Promptjester keys regression history by:
- Test identity
- Subject model
- Evaluator model
- Prompt hash
- Metrics hash
- Evaluator prompt version
If the prompt text or metric definitions change, the baseline resets automatically.
Running evals
Run the default discovery pattern:
npx promptjester runRun a specific file or glob:
npx promptjester run "evals/**/*.eval.ts"Run from CI:
OPENROUTER_API_KEY=$OPENROUTER_API_KEY npx promptjester runRun benchmark mode:
OPENROUTER_API_KEY=$OPENROUTER_API_KEY npx promptjester run --benchmarkThe process exits non-zero when:
- A required metric misses its threshold
- A required metric regresses against the last passing run
- The evaluator call fails
- A test never calls
evaluate(...)
Show the previous and current evaluated responses for tests that already have a baseline:
npx promptjester run --show-response-comparisonResponse comparison is opt-in because full answer bodies can be noisy in terminal output.
Local history
Promptjester stores append-only history in:
.cache/promptjester/history.jsonlStored fields include:
- Prompt text
- Response text
- Subject model
- Evaluator model
- Per-metric scores and rationales
- Pass/fail outcome
- Regression status
Benchmark runs store one history record per evaluated model, keyed by the subject model alongside the test and prompt hashes.
That stored response text is what Promptjester uses for the optional --show-response-comparison output.
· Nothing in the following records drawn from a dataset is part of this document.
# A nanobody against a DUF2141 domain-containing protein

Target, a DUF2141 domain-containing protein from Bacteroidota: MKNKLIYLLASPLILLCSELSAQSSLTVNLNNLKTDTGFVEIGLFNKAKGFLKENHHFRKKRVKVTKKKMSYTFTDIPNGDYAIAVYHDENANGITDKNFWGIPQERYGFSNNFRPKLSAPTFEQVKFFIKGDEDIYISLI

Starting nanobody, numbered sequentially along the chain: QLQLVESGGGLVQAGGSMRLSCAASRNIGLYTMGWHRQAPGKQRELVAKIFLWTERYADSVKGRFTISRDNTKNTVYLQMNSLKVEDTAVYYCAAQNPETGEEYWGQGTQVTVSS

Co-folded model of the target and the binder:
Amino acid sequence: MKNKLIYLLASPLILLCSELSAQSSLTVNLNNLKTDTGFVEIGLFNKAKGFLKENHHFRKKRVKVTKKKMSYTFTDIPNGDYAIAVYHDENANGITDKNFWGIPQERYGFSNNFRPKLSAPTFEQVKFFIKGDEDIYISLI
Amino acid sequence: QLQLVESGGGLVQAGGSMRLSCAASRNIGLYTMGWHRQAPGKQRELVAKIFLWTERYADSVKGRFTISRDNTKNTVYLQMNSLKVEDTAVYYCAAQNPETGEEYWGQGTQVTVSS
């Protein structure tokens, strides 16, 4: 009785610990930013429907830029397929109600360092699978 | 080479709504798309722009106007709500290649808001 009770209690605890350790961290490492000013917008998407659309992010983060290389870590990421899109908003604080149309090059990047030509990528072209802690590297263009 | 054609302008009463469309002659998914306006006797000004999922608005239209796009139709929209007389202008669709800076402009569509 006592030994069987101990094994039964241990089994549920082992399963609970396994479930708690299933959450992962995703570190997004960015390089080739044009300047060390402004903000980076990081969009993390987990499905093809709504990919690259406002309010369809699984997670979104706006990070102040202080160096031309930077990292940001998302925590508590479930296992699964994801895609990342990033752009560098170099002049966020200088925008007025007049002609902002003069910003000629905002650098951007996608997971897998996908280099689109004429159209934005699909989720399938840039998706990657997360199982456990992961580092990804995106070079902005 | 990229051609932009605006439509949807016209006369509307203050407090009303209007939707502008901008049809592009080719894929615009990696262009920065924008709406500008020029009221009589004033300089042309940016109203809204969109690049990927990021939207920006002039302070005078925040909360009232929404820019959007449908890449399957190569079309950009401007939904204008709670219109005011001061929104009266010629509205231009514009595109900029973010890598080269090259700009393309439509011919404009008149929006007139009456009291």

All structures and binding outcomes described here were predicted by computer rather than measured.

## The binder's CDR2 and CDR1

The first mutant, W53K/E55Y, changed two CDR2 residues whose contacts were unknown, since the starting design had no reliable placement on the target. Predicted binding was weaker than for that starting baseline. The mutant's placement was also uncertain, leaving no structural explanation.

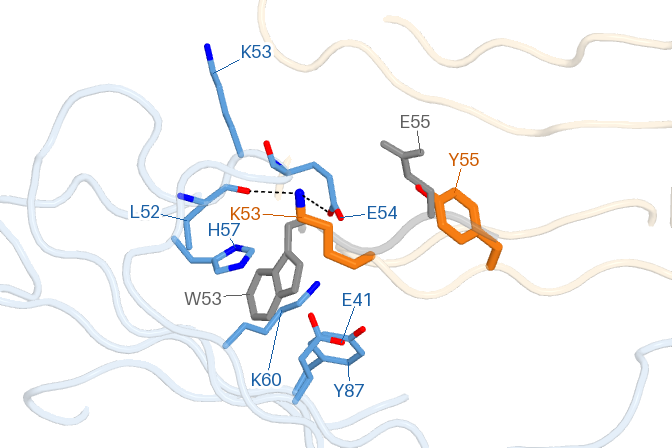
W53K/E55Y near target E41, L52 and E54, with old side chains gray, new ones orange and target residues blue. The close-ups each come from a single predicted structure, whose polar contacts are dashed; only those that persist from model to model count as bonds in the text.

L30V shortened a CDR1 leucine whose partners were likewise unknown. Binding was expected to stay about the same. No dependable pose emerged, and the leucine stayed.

Promptjester does not edit .gitignore. If .cache/ is not ignored in your repo, the CLI prints a warning and you can override storage.dir.
Examples in this repo
This repository includes example suites in examples/. They are part of the git repo but excluded from the published npm package.
After cloning the repo:
pnpm install
pnpm build
pnpm example:basic
pnpm example:vercel-ai
pnpm example:benchmarkSee examples/README.md for what each sample demonstrates.
Codex Skill
This repo also includes a starter Codex skill in skills/promptjester/SKILL.md for agents that need concise Promptjester-specific authoring and CLI guidance.